As the U.S. Food and Drug Administration’s drug safety monitoring has been criticized as inadequate and slow for years, the agency will begin monitoring prescription drug usage by millions of Medicare patients in an effort to identify dangers from prescription drugs and medical devices after they reach the market.

The new regulations, announced Thursday by the Health and Human Services Department, will give the FDA, states and academic researchers access to data from Medicare’s Part D prescription drug program.

Named the Sentinel System, the program will give researchers the opportunity to identify drug- and device-related problems sooner than the current system does. The new system won’t wait for patients, manufacturers or doctors to report potential side effects, but will give researchers the chance to search claims data from private health insurers, hospitals and Medicare to see if problems have occurred in patients given a particular treatment.

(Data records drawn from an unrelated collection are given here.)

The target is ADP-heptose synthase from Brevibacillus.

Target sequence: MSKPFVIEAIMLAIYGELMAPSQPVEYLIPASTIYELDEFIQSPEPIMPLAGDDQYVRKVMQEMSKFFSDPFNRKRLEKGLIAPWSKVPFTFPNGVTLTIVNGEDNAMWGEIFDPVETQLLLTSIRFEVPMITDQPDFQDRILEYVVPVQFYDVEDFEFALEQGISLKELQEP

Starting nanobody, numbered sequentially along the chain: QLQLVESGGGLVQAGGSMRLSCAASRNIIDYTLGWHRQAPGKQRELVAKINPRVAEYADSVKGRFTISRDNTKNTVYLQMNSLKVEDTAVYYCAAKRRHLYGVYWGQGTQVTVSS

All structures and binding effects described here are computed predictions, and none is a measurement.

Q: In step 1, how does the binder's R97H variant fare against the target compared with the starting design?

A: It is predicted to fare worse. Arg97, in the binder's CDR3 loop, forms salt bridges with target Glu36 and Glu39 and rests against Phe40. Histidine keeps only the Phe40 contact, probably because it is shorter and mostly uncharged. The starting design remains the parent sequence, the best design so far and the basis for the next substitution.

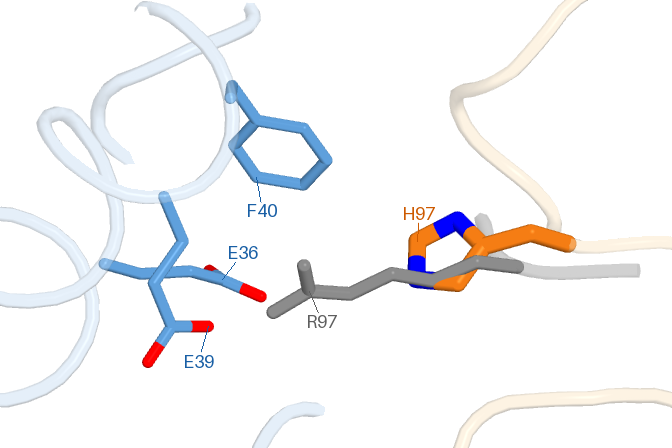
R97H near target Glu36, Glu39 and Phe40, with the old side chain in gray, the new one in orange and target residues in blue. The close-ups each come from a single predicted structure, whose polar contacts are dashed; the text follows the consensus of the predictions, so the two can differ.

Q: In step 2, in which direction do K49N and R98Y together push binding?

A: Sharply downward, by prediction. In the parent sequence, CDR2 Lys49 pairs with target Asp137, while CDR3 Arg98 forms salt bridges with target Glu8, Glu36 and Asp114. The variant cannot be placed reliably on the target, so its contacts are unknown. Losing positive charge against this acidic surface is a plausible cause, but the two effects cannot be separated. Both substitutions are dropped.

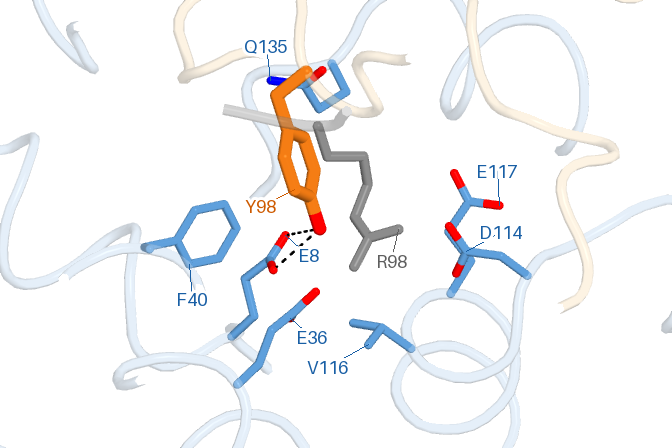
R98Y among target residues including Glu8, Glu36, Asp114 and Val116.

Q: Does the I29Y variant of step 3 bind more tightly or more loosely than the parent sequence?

“We will no longer have to wait years to see a drug or medical device is affecting millions of people. The era of ‘wait and see’ is going to become the era of ‘tell me right now,’” the FDA commissioner, Andrew von Eschenbach, said, according to the Associated Press.

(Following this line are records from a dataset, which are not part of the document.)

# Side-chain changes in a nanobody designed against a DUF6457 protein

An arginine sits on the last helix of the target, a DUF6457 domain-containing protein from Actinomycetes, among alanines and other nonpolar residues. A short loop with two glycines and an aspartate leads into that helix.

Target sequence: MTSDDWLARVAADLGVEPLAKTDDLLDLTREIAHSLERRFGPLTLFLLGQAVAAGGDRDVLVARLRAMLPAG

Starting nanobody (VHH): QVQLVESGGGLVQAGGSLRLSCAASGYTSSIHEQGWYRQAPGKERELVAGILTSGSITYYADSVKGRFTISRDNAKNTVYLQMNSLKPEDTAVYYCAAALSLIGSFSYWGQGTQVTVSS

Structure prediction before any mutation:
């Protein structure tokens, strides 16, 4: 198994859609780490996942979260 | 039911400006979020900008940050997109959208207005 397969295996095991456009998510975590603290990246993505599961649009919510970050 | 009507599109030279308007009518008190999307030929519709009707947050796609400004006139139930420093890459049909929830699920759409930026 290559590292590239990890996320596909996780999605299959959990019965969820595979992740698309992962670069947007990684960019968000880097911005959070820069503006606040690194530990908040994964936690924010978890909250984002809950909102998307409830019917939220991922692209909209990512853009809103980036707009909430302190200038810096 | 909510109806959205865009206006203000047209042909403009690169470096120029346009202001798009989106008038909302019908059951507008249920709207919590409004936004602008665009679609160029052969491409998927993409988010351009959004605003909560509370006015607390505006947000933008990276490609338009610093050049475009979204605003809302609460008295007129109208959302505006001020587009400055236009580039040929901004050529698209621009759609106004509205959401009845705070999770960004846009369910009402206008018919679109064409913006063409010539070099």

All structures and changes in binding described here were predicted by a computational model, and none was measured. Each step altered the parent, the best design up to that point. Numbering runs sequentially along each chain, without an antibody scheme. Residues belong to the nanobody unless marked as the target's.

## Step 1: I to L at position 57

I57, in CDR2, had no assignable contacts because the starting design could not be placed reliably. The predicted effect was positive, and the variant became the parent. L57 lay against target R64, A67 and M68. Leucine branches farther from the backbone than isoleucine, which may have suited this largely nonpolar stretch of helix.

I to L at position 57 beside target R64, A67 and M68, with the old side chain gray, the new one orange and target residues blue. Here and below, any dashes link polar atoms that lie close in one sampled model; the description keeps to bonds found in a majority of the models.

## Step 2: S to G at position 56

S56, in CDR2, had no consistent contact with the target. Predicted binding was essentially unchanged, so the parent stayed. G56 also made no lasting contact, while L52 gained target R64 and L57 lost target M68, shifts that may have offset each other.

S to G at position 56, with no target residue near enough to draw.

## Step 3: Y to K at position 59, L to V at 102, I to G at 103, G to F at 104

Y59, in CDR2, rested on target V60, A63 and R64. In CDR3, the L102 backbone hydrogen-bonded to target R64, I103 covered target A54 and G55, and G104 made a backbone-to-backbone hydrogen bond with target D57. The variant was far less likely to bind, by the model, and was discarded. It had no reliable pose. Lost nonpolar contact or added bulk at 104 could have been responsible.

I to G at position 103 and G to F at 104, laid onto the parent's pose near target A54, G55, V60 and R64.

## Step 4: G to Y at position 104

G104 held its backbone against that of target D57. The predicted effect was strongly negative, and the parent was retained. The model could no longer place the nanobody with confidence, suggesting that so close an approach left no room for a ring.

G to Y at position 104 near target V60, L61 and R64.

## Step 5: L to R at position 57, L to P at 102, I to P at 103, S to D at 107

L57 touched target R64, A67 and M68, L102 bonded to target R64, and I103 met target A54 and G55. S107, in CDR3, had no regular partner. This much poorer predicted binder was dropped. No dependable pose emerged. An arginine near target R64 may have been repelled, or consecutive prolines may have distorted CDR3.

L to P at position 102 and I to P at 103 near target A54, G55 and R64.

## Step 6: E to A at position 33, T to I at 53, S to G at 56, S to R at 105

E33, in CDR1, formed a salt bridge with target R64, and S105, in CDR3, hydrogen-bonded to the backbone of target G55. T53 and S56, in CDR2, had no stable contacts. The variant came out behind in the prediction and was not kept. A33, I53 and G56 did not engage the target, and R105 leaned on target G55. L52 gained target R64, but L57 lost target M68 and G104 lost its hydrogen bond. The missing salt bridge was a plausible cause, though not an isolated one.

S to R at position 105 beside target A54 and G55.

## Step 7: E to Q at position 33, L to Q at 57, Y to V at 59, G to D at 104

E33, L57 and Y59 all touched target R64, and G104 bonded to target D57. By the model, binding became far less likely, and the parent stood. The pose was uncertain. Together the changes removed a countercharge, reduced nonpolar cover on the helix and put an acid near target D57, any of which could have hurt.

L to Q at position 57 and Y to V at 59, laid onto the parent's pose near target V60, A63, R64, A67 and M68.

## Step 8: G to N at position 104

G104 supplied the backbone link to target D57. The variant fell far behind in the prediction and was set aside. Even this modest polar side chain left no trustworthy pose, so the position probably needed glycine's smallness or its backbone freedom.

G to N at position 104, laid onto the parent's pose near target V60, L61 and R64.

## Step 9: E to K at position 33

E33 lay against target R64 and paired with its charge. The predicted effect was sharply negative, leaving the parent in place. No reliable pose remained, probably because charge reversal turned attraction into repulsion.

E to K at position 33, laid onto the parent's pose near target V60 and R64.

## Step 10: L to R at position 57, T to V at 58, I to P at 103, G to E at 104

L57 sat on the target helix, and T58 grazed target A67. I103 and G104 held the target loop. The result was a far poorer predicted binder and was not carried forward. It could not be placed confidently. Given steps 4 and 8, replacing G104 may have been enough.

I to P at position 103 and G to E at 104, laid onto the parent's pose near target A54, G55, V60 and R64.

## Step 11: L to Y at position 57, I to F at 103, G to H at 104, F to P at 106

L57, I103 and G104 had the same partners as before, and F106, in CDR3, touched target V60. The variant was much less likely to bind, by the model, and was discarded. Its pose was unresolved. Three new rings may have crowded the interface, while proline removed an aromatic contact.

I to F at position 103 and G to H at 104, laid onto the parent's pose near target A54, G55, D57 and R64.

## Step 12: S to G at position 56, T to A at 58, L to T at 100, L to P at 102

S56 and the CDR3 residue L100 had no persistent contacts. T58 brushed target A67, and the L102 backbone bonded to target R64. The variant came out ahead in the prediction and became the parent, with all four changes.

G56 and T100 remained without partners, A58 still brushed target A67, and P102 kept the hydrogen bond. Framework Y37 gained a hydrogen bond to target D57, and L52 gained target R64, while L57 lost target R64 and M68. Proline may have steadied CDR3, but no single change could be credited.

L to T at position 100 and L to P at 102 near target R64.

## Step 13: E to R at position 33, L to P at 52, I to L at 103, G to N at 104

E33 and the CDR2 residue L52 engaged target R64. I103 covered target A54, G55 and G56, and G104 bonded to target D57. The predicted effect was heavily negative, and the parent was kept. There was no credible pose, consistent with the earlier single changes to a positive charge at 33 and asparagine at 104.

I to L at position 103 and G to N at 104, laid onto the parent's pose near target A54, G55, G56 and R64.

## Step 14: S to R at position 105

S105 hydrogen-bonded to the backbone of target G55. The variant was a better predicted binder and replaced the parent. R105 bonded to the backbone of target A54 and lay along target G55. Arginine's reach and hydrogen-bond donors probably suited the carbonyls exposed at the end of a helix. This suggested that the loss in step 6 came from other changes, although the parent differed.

Information from more than 25 million patients with prescription drug coverage under Medicare will be available to the FDA in 30 days. However, “all of the data about personally identifiable information stays where it is, it doesn’t leave,” Kerry Weems, acting administrator of the Centers for Medicare and Medicaid Services, wanted to underline, meaning that the FDA won’t have access to individuals’ personal information.

The program will also cut down costs on adverse drug events, which currently reach about $900 million a year. Also, the FDA will be able to determine when a drug is inappropriately dispensed to treat certain conditions, thus leading to a curb on unnecessary prescription bills.

Officials did not reveal how long it would take to fully implement the Sentinel system, which was first proposed by the Institute of Medicine in 2006. However, the FDA set a goal for the regulators to have access to data from 100 million patients by July 2012.